▶ ACTIVITY
Every line of the records below that holds the word "best" should be copied out.
**********
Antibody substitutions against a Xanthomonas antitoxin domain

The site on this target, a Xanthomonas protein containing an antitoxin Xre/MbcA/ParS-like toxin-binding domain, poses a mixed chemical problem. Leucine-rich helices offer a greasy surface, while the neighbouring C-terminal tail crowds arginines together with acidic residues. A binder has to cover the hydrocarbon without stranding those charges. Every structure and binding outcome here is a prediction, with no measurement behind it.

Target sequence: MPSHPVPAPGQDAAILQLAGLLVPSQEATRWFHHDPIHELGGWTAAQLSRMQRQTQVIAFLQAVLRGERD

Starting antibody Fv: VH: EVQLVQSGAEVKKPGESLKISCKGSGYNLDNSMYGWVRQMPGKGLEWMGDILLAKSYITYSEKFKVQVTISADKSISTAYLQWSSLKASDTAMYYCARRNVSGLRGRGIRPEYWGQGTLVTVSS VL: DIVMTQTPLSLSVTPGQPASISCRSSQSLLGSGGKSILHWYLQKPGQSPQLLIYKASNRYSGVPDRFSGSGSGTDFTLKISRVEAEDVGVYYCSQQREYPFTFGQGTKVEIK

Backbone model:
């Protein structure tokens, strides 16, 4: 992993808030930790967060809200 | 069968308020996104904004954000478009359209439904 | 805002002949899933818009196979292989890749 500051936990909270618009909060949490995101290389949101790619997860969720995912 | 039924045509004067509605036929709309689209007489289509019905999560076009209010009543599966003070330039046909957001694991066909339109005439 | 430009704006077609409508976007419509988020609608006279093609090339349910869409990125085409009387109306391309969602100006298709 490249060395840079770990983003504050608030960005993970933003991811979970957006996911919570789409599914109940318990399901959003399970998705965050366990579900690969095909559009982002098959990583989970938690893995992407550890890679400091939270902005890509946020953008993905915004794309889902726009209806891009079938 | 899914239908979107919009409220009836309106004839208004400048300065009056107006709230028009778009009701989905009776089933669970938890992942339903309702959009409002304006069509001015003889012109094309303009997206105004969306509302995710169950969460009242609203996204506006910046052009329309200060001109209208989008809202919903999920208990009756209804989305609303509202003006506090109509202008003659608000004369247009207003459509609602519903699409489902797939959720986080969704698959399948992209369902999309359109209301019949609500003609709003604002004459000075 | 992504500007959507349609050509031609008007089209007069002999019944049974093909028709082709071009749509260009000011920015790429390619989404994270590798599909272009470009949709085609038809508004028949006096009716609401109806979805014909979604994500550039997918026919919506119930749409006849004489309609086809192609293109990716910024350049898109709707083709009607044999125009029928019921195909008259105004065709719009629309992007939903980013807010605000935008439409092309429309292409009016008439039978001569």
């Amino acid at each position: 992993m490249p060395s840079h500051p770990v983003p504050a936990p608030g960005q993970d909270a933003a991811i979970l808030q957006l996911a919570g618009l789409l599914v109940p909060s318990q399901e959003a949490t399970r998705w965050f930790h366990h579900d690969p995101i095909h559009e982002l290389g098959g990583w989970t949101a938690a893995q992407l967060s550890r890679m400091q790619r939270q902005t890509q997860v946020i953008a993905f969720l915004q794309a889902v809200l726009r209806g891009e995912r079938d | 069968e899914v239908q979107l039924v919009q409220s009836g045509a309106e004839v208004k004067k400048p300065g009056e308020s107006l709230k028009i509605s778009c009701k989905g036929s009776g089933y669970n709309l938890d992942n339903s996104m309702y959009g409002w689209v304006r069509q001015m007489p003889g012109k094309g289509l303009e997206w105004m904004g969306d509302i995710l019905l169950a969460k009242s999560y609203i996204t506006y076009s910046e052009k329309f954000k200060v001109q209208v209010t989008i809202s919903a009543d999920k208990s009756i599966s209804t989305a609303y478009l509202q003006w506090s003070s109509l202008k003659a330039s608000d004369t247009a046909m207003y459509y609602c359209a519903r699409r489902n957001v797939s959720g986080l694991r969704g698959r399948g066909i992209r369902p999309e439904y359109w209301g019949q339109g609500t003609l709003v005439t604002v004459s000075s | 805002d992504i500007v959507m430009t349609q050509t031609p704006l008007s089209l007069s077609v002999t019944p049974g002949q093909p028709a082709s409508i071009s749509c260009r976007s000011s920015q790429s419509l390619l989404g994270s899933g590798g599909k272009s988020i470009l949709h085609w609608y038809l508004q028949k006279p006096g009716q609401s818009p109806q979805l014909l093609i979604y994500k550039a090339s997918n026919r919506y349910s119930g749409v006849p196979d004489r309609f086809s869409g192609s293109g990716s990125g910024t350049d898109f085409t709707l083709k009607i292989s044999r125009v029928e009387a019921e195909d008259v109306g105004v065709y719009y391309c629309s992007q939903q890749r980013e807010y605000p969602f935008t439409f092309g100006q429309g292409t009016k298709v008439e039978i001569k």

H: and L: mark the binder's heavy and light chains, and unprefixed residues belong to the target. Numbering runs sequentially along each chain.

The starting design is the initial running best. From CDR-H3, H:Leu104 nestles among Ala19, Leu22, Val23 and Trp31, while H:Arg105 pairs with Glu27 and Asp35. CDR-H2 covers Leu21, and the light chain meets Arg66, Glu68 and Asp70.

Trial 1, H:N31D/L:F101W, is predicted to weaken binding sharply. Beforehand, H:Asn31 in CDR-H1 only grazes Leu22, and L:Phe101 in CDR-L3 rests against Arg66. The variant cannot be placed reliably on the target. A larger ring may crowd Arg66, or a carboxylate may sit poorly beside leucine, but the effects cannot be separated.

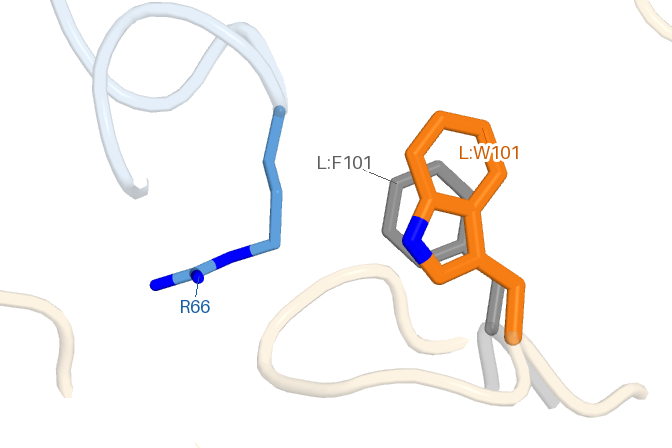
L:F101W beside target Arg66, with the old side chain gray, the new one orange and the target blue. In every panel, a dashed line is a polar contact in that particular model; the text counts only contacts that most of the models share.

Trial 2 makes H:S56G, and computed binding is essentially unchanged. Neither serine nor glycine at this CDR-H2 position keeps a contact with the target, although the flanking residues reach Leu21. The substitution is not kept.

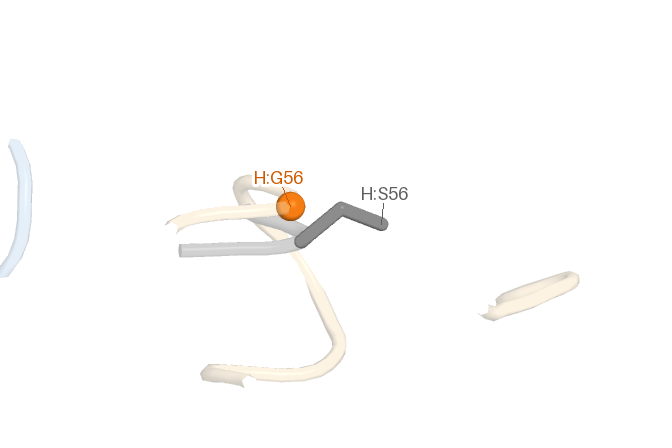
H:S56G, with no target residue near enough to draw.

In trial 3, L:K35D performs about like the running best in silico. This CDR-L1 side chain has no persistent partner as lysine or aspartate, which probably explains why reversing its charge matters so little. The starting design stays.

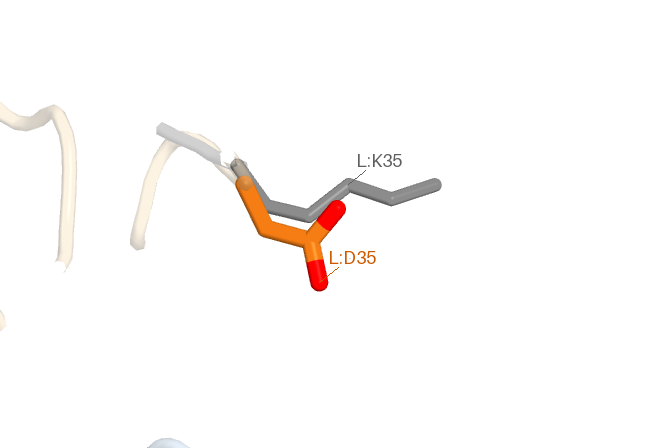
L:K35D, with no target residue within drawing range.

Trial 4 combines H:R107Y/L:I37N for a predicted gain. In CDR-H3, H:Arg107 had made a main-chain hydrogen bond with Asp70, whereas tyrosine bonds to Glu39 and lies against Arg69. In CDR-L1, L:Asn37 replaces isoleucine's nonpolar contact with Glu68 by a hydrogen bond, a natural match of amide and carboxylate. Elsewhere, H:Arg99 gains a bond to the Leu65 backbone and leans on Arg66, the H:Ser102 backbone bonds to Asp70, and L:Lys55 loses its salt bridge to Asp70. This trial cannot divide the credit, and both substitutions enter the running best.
**********
▶ TASK RESPONSE
The starting design is the initial running best. From CDR-H3, H:Leu104 nestles among Ala19, Leu22, Val23 and Trp31, while H:Arg105 pairs with Glu27 and Asp35. CDR-H2 covers Leu21, and the light chain meets Arg66, Glu68 and Asp70.
In trial 3, L:K35D performs about like the running best in silico. This CDR-L1 side chain has no persistent partner as lysine or aspartate, which probably explains why reversing its charge matters so little. The starting design stays.
Trial 4 combines H:R107Y/L:I37N for a predicted gain. In CDR-H3, H:Arg107 had made a main-chain hydrogen bond with Asp70, whereas tyrosine bonds to Glu39 and lies against Arg69. In CDR-L1, L:Asn37 replaces isoleucine's nonpolar contact with Glu68 by a hydrogen bond, a natural match of amide and carboxylate. Elsewhere, H:Arg99 gains a bond to the Leu65 backbone and leans on Arg66, the H:Ser102 backbone bonds to Asp70, and L:Lys55 loses its salt bridge to Asp70. This trial cannot divide the credit, and both substitutions enter the running best.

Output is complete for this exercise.